Damage Assessment in the face of Cyclone Montha: How AI is changing Agricultural Disaster Response

Explore how digital tools enabled faster, transparent, and data-driven agricultural disaster response in Andhra Pradesh during Cyclone Montha.

Cyclone-prone Indian states such as Andhra Pradesh, Odisha, and West Bengal have long faced cyclical devastation from intense tropical storms. Every few years, severe cyclones disrupt the lives and livelihoods of millions, with agriculture, India’s economic backbone, bearing the brunt of nature’s fury. The recent Cyclone Montha was another harsh reminder of this vulnerability: in Andhra Pradesh alone, nearly 1.58 lakh hectares of farmland were damaged and economic losses were estimated at a staggering ₹5,244 crore. But this time, the digital transformation of disaster response mechanisms meant that farmers, administrators, and relief agencies met this calamity with unprecedented speed, transparency, and resilience.

Indian Agriculture on the Frontlines of Nature

Year after year, cyclones leave behind a trail of wilting crops, inundated fields, and distressed farming families. Previously, farmers had to wait weeks for field inspections, manual loss enumeration, and compensation approvals, a process plagued by delays, inconsistencies, and lack of reliable data.

Without digital systems, authorities could not quickly assess the scale of damage or prioritize interventions. As a result, relief distribution was often reactive, fragmented, and frustratingly slow, especially for small and marginal farmers in coastal belts who rely on seasonal harvests for survival.

Old Problems, New Solutions

Until recently, crop loss assessments depended entirely on manual field visits of field officers and ground inspectors and paperwork-heavy processes. The lack of reliable geospatial data made verification difficult, often leading to disputes over compensation.

However, over the past few years, technology has quietly revolutionized this system. Tools like AI-powered analyticssatellite-based remote sensing, and cloud-based monitoring dashboards are enabling governments to respond faster and more accurately to climate-induced shocks.

The integration of real-time weather data, IoT sensors, and satellite imagery into decision platforms like APAIMS has made data-backed disaster management not just possible, but practical at scale.

Cyclone Montha’s Aftermath and Andhra’s Quick Response

When Cyclone Montha struck Andhra Pradesh in late October 2025, the scale of destruction was massive: vast stretches of paddy, maize, and horticultural crops lay inundated, and farmers in vulnerable districts braced for uncertain times.

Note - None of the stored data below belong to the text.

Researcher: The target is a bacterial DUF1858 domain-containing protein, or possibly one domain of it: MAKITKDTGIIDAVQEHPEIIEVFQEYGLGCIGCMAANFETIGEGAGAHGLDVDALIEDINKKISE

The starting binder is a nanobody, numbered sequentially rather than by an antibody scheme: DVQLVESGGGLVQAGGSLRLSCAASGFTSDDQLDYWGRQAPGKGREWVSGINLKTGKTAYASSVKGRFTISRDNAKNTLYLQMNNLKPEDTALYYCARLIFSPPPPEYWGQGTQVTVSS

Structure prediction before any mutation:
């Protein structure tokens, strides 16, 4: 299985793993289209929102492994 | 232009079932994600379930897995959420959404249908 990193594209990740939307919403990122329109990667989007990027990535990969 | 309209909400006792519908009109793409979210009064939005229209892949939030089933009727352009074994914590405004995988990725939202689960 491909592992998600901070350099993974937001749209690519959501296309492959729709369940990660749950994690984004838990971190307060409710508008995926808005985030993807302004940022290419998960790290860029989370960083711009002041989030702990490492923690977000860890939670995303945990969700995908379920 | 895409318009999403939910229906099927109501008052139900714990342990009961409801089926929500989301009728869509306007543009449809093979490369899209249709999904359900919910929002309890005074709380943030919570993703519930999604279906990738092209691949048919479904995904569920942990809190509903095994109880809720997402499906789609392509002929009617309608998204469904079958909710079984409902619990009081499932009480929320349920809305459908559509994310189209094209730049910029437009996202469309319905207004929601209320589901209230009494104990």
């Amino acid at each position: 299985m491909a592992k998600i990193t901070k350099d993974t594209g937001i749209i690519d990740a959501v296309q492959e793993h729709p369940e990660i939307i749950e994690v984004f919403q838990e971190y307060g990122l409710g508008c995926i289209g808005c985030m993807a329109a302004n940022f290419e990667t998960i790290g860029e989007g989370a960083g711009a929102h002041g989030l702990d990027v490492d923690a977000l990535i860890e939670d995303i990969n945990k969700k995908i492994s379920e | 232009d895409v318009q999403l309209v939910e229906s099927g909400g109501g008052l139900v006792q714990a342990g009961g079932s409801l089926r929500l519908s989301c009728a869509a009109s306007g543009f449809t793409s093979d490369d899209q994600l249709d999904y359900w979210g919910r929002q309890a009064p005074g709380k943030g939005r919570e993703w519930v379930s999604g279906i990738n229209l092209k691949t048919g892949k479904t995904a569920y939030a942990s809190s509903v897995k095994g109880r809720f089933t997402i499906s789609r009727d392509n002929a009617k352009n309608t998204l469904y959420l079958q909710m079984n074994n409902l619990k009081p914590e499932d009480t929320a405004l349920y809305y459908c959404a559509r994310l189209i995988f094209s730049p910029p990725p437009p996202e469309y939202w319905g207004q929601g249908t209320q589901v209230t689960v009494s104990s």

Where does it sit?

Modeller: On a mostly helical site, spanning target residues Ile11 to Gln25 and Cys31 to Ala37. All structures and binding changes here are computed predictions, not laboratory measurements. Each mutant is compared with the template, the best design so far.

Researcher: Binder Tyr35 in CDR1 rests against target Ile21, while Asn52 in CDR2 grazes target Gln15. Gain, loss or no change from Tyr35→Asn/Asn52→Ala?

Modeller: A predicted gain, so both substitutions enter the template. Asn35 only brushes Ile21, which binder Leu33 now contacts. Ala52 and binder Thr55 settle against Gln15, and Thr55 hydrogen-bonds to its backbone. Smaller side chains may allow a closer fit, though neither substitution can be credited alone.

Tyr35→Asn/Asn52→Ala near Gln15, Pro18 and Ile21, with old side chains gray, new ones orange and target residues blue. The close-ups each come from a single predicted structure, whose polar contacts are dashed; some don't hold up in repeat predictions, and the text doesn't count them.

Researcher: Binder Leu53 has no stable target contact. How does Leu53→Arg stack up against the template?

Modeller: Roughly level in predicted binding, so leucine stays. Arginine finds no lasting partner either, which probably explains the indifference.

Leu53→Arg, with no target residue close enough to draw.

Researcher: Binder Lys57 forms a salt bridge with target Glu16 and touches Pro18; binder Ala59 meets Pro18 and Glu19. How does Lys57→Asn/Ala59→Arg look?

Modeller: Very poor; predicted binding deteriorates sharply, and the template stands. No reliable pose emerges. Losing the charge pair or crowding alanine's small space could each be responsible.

But this time, the state government’s preparedness was guided by data. Through APAIMS (Andhra Pradesh Agriculture Information Management System), authorities had access to geo-referenced land data, crop maps, and predictive analytics, giving them a head start even before the cyclone made landfall.

Well before Montha made landfall, APAIMS enabled authorities to identify and digitally map 6.23 lakh acres of farmland deemed most vulnerable to the cyclone’s likely path.

Farmers across these zones received over 69 lakh targeted alert SMS messages on their mobile phones in local languages, advising on immediate safety actions, contingency plans, and post-storm protocols. Using spatial analytics combined with real-time weather forecasts, the platform allowed state and district officials to mobilize resources, assign officers, and preposition relief materials well ahead of the cyclone. This was a sharp departure from previous years, when preparedness was largely reactive.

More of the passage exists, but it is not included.